(Beginning of Information provided)

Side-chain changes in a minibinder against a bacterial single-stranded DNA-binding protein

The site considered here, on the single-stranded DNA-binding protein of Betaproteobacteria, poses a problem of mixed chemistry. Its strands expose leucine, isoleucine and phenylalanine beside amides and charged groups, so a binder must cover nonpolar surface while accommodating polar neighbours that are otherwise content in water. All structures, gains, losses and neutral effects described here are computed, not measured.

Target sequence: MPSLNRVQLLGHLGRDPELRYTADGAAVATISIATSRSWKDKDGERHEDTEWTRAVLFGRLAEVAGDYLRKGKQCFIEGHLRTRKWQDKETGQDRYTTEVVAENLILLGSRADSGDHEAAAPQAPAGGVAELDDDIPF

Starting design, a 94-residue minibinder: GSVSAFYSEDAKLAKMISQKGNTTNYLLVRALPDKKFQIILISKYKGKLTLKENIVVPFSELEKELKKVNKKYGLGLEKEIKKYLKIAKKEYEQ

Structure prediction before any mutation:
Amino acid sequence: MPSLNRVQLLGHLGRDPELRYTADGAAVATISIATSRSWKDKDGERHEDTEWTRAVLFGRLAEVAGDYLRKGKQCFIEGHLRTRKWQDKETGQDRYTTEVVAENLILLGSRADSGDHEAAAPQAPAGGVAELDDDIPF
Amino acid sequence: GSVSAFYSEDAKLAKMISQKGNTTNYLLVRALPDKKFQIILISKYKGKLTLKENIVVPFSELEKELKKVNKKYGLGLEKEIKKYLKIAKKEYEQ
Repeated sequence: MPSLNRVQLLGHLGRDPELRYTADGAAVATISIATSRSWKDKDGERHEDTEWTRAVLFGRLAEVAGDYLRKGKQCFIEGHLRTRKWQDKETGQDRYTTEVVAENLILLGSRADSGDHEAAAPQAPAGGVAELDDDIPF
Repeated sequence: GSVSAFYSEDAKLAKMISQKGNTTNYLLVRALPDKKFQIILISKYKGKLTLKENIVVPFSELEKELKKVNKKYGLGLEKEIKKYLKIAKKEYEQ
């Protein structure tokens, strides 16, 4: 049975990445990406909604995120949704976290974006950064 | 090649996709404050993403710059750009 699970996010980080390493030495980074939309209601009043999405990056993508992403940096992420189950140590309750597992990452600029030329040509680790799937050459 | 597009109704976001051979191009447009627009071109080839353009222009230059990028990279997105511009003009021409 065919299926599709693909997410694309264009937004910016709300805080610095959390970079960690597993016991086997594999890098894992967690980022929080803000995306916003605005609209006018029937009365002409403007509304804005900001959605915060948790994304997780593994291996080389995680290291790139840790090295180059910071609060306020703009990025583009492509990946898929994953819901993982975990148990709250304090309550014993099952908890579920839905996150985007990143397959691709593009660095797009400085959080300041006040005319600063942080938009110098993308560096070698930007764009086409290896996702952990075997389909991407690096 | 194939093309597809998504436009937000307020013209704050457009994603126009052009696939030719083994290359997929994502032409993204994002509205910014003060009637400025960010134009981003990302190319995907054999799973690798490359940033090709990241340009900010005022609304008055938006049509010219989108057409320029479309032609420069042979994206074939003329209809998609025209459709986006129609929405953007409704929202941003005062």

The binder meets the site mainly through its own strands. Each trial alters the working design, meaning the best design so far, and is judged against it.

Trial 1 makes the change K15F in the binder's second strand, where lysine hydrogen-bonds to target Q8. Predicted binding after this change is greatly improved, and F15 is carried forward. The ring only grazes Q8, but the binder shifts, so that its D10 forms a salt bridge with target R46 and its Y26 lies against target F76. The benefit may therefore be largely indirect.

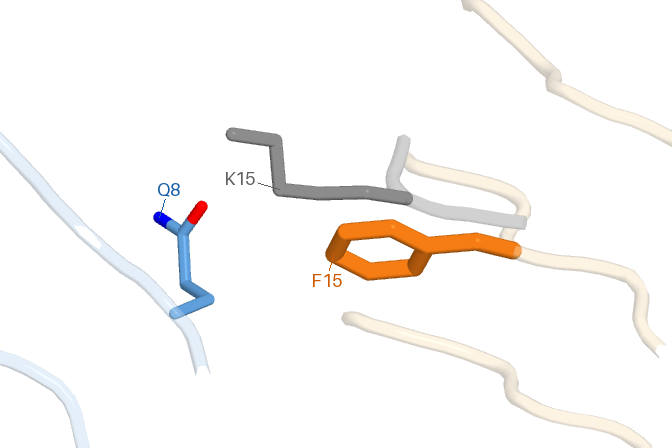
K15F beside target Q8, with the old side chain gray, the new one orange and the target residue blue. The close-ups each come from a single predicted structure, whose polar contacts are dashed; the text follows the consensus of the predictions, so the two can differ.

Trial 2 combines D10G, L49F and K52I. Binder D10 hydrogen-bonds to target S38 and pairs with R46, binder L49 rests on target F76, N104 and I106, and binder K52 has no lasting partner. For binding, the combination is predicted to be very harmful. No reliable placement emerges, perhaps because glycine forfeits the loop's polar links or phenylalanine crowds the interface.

(End of Information provided)

Exercise:
Work out how many lines in the entries contain the string "minibinder", then reply with that number and nothing more.

Exercise answer:
2